Not every part of writing looks like writing.
Sometimes it looks like staring into space while stirring your coffee.
Sometimes it’s a long walk with a conversation playing out in your head.
Sometimes it’s driving in silence.
Sometimes it’s gaming, watching TV, or just thinking about nothing in particular—until something unexpected clicks into place.
This is writing, too.
Because your brain doesn’t stop just because your fingers aren’t on the keyboard.
The subconscious does a lot of the heavy lifting—connecting dots, shaping character, testing ideas in the background. It needs time to do that work. And sometimes the best thing you can do for your story is not sit down and try to force it out.
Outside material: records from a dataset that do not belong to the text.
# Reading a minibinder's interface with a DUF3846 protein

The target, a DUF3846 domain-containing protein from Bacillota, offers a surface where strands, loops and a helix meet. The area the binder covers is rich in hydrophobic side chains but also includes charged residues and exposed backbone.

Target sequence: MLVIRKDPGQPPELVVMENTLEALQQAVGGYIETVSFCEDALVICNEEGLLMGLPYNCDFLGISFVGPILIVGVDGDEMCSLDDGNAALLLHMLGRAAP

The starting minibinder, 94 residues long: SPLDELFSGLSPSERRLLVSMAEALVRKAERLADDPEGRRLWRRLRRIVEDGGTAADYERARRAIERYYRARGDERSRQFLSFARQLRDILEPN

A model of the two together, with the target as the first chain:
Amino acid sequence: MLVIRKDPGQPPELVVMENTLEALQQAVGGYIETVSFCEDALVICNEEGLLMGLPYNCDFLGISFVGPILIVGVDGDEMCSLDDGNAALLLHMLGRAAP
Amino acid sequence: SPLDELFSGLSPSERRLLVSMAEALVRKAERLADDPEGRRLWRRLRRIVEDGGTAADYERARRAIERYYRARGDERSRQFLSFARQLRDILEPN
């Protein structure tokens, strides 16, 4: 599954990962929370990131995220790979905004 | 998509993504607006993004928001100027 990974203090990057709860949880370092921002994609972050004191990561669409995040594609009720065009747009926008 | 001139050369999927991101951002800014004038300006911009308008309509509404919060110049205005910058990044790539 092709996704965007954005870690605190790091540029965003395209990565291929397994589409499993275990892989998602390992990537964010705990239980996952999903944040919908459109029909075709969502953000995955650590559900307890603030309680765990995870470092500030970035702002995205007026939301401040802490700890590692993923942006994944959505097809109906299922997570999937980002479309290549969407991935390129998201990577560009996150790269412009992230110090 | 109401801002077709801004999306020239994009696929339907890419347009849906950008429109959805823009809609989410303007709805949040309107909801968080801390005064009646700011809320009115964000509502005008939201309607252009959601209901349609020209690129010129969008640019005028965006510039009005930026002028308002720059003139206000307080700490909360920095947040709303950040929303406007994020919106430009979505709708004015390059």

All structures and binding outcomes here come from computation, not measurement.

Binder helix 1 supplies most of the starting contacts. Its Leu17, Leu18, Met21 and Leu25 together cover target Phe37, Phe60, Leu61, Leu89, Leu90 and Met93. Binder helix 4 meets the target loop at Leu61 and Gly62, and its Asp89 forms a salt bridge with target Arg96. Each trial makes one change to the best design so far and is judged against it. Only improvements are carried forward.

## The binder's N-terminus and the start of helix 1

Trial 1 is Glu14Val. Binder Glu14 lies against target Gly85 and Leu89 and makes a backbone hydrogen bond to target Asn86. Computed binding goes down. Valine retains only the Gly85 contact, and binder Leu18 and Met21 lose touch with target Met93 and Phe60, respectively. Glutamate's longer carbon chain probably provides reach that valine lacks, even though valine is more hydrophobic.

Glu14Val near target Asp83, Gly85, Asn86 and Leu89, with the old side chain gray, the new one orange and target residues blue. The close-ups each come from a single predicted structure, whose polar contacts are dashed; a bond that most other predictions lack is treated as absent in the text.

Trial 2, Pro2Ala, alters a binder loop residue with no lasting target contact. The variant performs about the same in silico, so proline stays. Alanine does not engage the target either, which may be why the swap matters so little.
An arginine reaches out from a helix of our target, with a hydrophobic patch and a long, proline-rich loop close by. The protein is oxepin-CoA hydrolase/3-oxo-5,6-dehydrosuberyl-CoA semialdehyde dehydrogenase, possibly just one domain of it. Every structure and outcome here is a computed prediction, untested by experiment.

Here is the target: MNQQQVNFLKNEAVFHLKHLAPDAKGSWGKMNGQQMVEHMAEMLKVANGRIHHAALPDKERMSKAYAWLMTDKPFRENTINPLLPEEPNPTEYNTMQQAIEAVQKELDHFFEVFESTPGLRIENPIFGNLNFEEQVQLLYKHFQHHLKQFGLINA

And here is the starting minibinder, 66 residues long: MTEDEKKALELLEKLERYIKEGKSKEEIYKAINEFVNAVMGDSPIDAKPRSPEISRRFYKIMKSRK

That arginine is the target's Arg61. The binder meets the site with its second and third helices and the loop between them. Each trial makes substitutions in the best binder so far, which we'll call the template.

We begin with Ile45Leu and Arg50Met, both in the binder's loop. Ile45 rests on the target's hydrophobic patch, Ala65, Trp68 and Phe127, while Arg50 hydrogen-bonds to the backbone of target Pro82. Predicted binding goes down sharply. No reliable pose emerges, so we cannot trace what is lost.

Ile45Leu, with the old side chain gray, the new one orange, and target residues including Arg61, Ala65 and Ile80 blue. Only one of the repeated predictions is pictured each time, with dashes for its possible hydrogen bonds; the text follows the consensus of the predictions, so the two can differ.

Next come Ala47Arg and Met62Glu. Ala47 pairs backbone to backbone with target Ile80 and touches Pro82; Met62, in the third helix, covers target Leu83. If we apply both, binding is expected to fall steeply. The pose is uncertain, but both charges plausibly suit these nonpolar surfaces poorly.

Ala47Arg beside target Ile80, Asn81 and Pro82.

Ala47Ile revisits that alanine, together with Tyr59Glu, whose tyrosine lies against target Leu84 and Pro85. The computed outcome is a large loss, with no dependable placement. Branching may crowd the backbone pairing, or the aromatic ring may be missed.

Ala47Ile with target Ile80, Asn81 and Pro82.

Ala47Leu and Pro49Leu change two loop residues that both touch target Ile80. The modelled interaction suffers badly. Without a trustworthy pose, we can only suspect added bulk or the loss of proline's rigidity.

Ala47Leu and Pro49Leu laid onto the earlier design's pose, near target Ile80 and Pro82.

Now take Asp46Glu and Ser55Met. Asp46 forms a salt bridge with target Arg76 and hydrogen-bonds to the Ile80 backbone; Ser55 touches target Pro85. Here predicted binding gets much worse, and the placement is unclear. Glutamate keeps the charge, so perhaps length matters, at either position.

But here’s the important bit:
When those background ideas surface—a line of dialogue, a scene idea, a character decision, a world detail—write them down.
Not because you’ll forget them (though, to be clear, you will).
But because writing them down makes room for more.
Your mind has limited bandwidth. When you trust a system—your notebook, your index cards, Obsidian, the Notes app, whatever—you’re not just preserving ideas. You’re clearing mental space so new ones can take shape.
This isn’t busywork. It’s composting. It’s preparing the soil.
My writing desk is separate from where I game, where I do my day job. So, next to where I work and game I have a laptop, an iPad and a phone, and notes made on those sync to my writing computer.
When I walk, I have my phone with me. I normally have airpods in too, so it’s a few seconds to dictate a note to myself.
Writing when you’re not writing is a real part of the job. But it only works if you respect it—and catch what bubbles up before it fades.
So yes, go for a walk. (put a phone or notebook and pen in your pocket)
Let your mind wander.
Chop onions while working out plot beats. (wipe your hands clean before and after touching your keyboard though)
Watch a dumb action movie and notice how the second act pivot lands.
But keep your net ready.
The best ideas don’t always arrive when you’re at your desk.